20 tokenizer.tgt_lang = "en_XX"
21
22 # Training arguments
23 training_args = Seq2SeqTrainingArguments(
24 output_dir="./checkpoints/mbart-hf-trainer",
25 evaluation_strategy="epoch",
26 save_strategy="epoch",
27 learning_rate=3e-5,
28 per_device_train_batch_size=16,
29 per_device_eval_batch_size=16,
30 gradient_accumulation_steps=2,
31 weight_decay=0.01,
32 save_total_limit=3,
33 num_train_epochs=5,
34 predict_with_generate=True,
35 generation_max_length=128,
36 generation_num_beams=5,
37 fp16=True,
38 load_best_model_at_end=True,
39 metric_for_best_model="bleu",
40 greater_is_better=True,
41 warmup_ratio=0.1,
42 logging_steps=100,
43 report_to="none"
44 )
45
46 # Data collator
47 data_collator = DataCollatorForSeq2Seq(
48 tokenizer=tokenizer,
49 model=model,
50 label_pad_token_id=-100
51 )
52
53 # Metric
54 sacrebleu_metric = evaluate.load("sacrebleu")
55
56 def compute_metrics(eval_preds):
57 preds, labels = eval_preds
58 decoded_preds = tokenizer.batch_decode(preds, skip_special_tokens=True)
59 labels = [[l for l in label if l != -100] for label in labels]
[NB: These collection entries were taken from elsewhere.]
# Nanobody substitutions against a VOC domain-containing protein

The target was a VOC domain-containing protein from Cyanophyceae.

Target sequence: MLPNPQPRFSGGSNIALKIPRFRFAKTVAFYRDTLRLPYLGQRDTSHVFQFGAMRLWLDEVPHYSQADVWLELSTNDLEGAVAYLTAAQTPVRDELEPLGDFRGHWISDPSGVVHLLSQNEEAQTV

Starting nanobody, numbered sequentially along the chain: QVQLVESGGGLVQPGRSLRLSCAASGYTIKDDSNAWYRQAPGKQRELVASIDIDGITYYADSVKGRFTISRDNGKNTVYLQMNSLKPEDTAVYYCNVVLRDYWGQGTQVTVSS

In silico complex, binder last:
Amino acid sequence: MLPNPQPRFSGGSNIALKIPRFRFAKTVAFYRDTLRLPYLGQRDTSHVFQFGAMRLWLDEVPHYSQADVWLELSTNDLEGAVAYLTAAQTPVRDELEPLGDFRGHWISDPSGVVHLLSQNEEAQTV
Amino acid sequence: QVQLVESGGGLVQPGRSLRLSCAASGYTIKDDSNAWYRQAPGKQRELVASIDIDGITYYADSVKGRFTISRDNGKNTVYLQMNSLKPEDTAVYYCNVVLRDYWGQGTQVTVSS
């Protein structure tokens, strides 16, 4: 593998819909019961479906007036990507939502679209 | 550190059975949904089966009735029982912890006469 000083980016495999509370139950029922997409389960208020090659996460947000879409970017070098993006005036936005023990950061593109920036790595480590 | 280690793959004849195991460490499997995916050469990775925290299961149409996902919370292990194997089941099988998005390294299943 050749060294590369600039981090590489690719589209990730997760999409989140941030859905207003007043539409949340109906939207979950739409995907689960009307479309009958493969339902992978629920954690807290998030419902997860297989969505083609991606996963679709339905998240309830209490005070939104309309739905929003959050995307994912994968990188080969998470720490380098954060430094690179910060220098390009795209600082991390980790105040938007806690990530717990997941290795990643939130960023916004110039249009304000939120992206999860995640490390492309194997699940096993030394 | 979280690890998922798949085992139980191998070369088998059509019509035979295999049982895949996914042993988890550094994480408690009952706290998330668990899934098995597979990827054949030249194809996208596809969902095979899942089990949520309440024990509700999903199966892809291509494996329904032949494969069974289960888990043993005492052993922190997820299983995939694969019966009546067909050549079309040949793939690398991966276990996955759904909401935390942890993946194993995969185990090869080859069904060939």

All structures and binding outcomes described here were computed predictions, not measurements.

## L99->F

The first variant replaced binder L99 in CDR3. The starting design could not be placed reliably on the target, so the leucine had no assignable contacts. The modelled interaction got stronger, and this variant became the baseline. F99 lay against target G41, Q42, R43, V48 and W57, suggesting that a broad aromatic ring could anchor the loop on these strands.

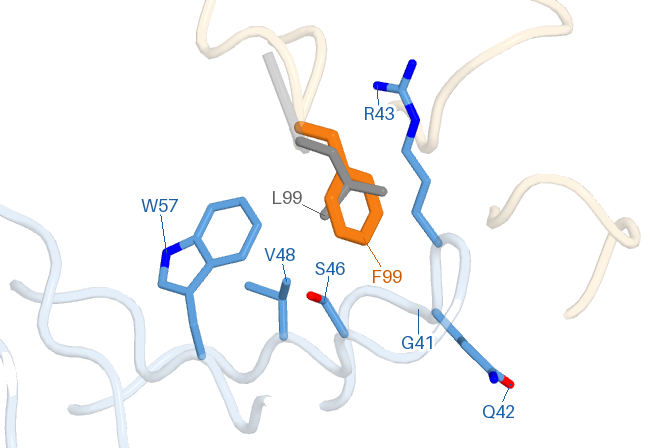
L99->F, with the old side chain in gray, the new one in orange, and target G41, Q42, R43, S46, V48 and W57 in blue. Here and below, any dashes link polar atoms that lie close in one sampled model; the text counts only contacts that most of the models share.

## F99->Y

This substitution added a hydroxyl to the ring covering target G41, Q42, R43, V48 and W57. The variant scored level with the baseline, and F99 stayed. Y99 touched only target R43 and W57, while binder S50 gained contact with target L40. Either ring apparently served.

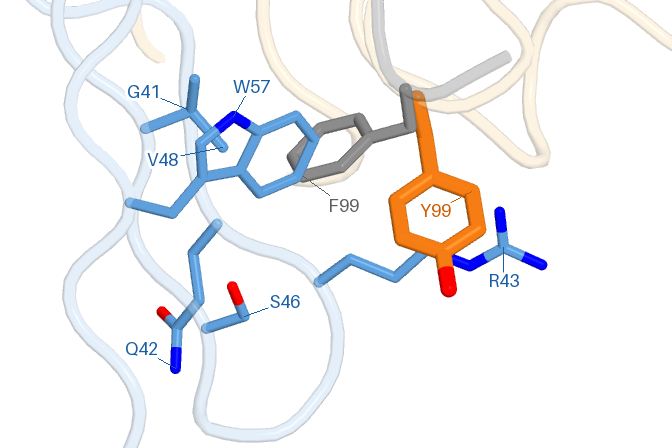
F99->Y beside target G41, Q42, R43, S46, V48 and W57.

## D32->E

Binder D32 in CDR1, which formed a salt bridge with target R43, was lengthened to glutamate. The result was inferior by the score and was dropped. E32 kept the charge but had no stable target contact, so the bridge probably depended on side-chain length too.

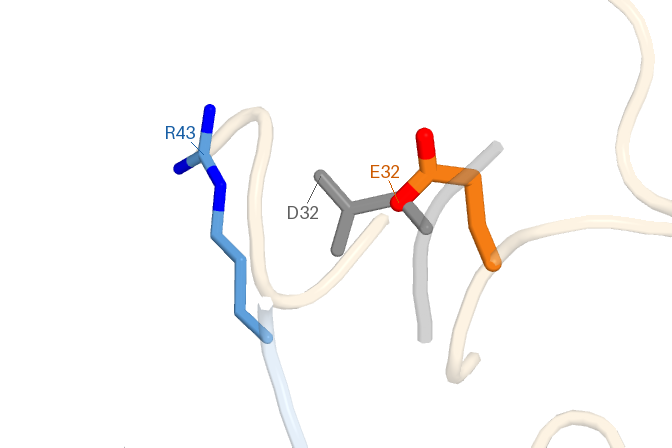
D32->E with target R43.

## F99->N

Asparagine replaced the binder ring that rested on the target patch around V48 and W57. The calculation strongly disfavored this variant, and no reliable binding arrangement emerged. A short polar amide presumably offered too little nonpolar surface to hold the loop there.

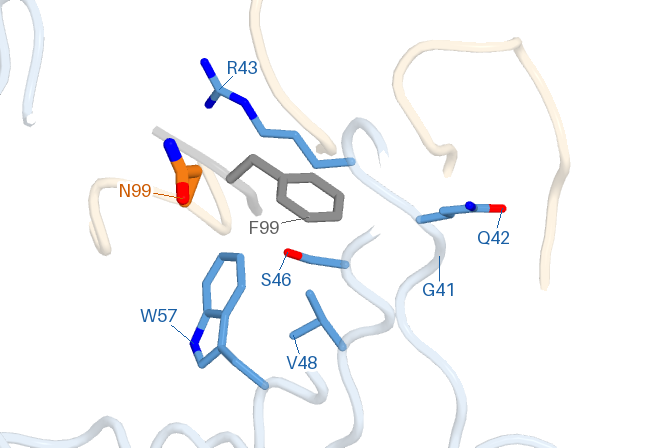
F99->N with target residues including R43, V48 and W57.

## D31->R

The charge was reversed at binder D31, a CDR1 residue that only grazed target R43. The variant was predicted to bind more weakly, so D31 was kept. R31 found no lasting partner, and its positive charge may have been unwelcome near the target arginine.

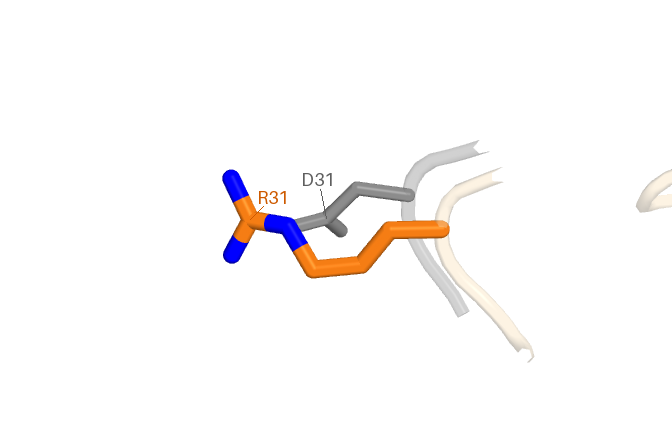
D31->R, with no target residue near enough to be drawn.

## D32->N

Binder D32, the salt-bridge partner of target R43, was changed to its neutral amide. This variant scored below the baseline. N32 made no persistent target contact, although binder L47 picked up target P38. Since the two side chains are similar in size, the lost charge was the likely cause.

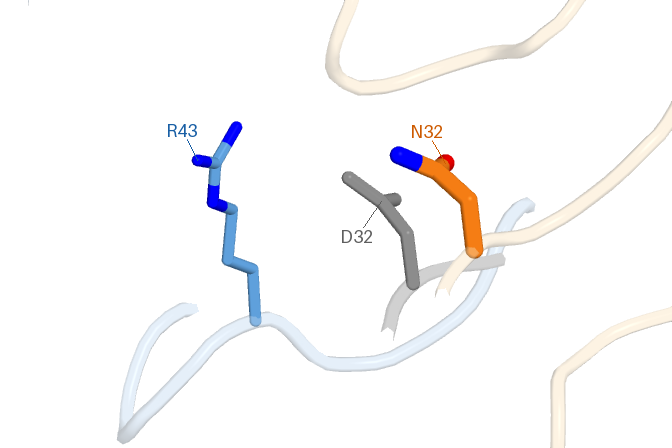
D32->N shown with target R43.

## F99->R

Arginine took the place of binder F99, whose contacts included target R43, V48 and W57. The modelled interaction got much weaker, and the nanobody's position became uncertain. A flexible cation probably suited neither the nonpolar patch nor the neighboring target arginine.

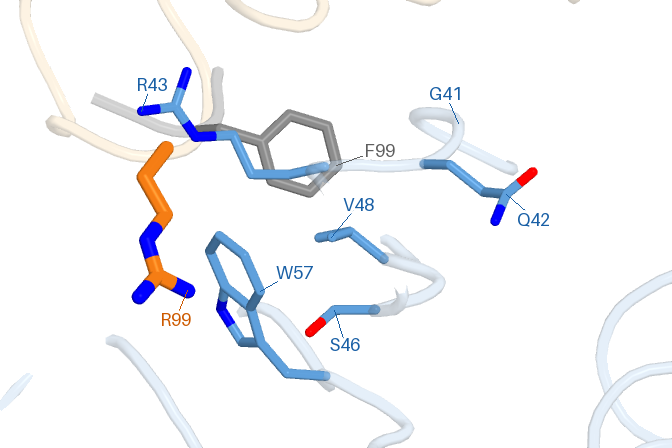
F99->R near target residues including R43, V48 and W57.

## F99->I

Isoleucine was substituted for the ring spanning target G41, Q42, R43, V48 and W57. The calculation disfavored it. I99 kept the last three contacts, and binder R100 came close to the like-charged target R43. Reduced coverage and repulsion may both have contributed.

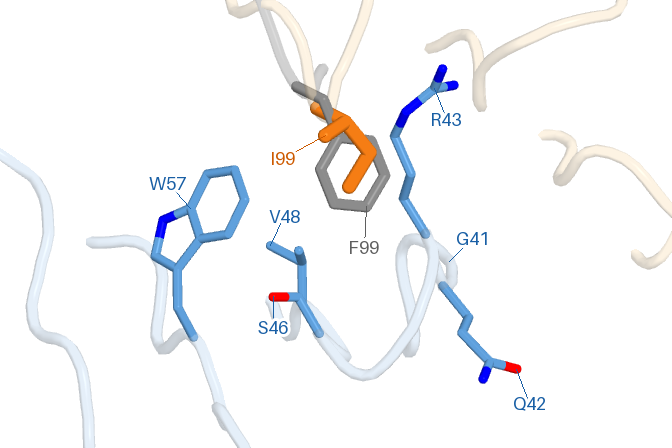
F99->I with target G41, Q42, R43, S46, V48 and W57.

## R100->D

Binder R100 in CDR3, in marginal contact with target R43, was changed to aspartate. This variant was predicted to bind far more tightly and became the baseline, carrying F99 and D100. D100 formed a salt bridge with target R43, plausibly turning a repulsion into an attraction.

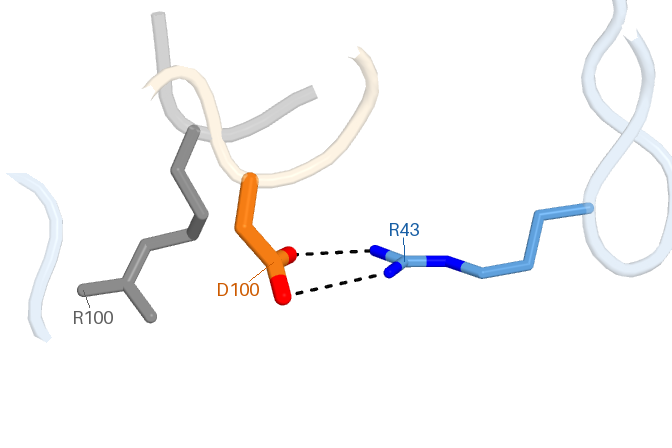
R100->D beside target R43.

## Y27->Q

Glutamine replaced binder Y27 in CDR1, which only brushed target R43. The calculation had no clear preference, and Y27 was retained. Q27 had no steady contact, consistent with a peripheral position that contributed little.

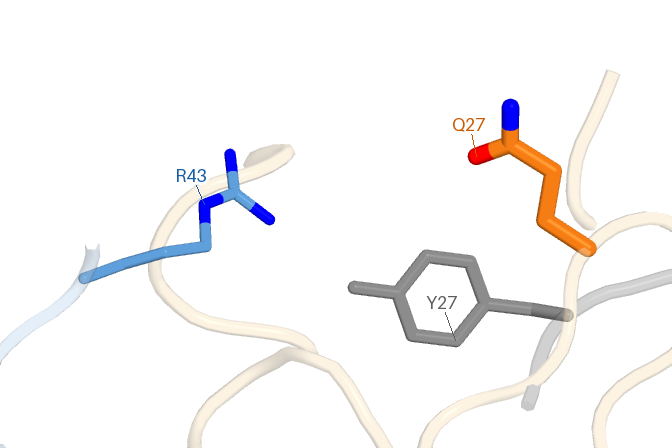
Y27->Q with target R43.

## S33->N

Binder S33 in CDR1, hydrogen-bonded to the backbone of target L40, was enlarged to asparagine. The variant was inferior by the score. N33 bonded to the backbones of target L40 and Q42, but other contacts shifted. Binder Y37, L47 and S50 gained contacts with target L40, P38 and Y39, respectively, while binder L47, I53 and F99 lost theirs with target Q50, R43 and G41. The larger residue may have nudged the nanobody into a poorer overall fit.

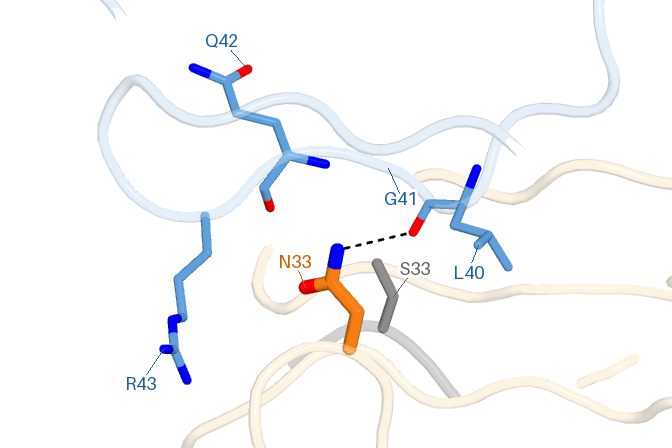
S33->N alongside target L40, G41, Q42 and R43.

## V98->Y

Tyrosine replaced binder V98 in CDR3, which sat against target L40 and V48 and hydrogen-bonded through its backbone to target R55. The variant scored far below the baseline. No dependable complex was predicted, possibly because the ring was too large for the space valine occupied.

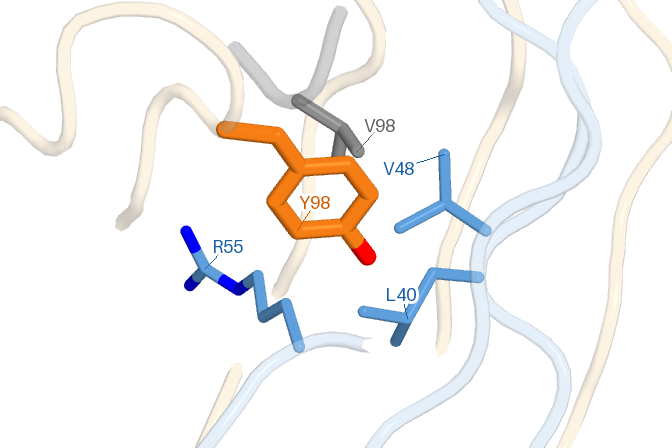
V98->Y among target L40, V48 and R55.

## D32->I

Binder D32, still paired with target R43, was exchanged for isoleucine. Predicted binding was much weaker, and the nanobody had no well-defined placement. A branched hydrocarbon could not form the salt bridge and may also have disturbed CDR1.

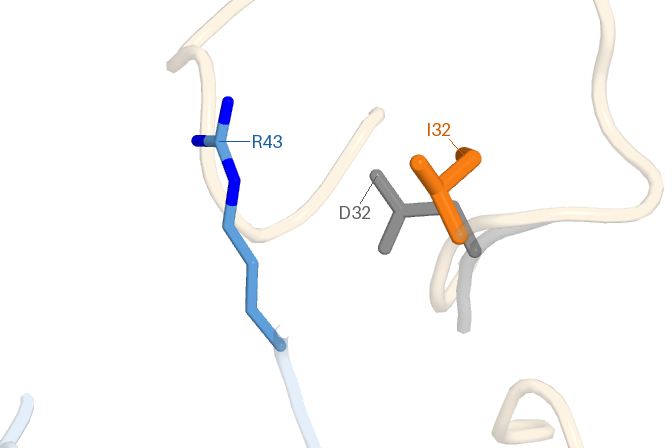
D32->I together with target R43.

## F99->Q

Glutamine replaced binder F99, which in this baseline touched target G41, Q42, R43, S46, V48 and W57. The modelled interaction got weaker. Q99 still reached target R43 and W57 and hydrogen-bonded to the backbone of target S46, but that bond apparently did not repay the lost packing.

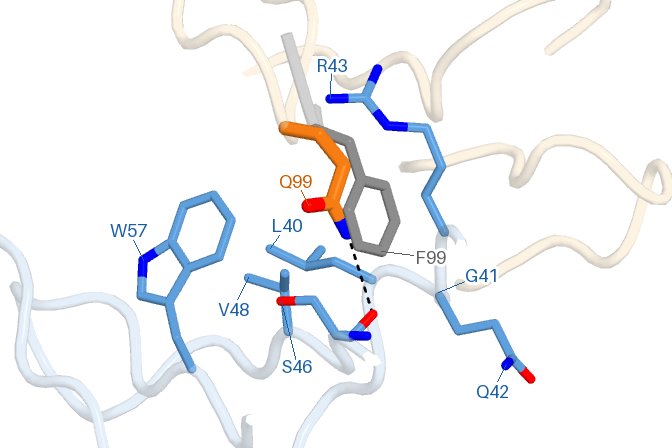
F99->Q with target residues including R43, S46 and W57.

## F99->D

60 decoded_labels = tokenizer.batch_decode(labels, skip_special_tokens=True)
61
62 result = sacrebleu_metric.compute(
63 predictions=decoded_preds,
64 references=[[ref] for ref in decoded_labels]
65 )
66 return {"bleu": result["score"]}
67
68 # Initialize trainer
69 trainer = Seq2SeqTrainer(
70 model=model,
71 args=training_args,
72 train_dataset=train_dataset,
73 eval_dataset=val_dataset,
74 tokenizer=tokenizer,
75 data_collator=data_collator,
76 compute_metrics=compute_metrics,
77 )
78
79 # Train
80 trainer.train()
81
82 # Save final model
83 trainer.save_model("./checkpoints/mbart-final")
84 return trainerSummary
| Step | Status | Notes |
|---|---|---|
| Load pre-trained model | ✓ | mBART-50 many-to-many |
| Prepare Multi30k data | ✓ | Custom dataset class |
| Configure training | ✓ | Small LR, few epochs |
| Setup optimizer/scheduler | ✓ | AdamW + linear warmup |
| Training loop | ✓ | With mixed precision |
| Evaluation with BLEU | ✓ | SacreBLEU |
| Save best model | ✓ | Based on validation BLEU |
Expected Results: Training with 5 epochs, batch size 32 (16 × 2 accumulation), learning rate 3e-5 takes ~30-45 minutes on GPU. Expected validation BLEU: ~42-45, test BLEU: ~40-44. This represents a +10-15 BLEU improvement compared to training from scratch!
Exercises
1. Fine-tune mBART on Multi30k and report your test BLEU score.
2. Compare fine-tuning all layers vs. freezing the encoder.
3. Experiment with different learning rates (1e-5, 3e-5, 5e-5).
4. Try fine-tuning for different numbers of epochs and plot the BLEU curve.
5. Use the HF Trainer implementation and compare results with custom training.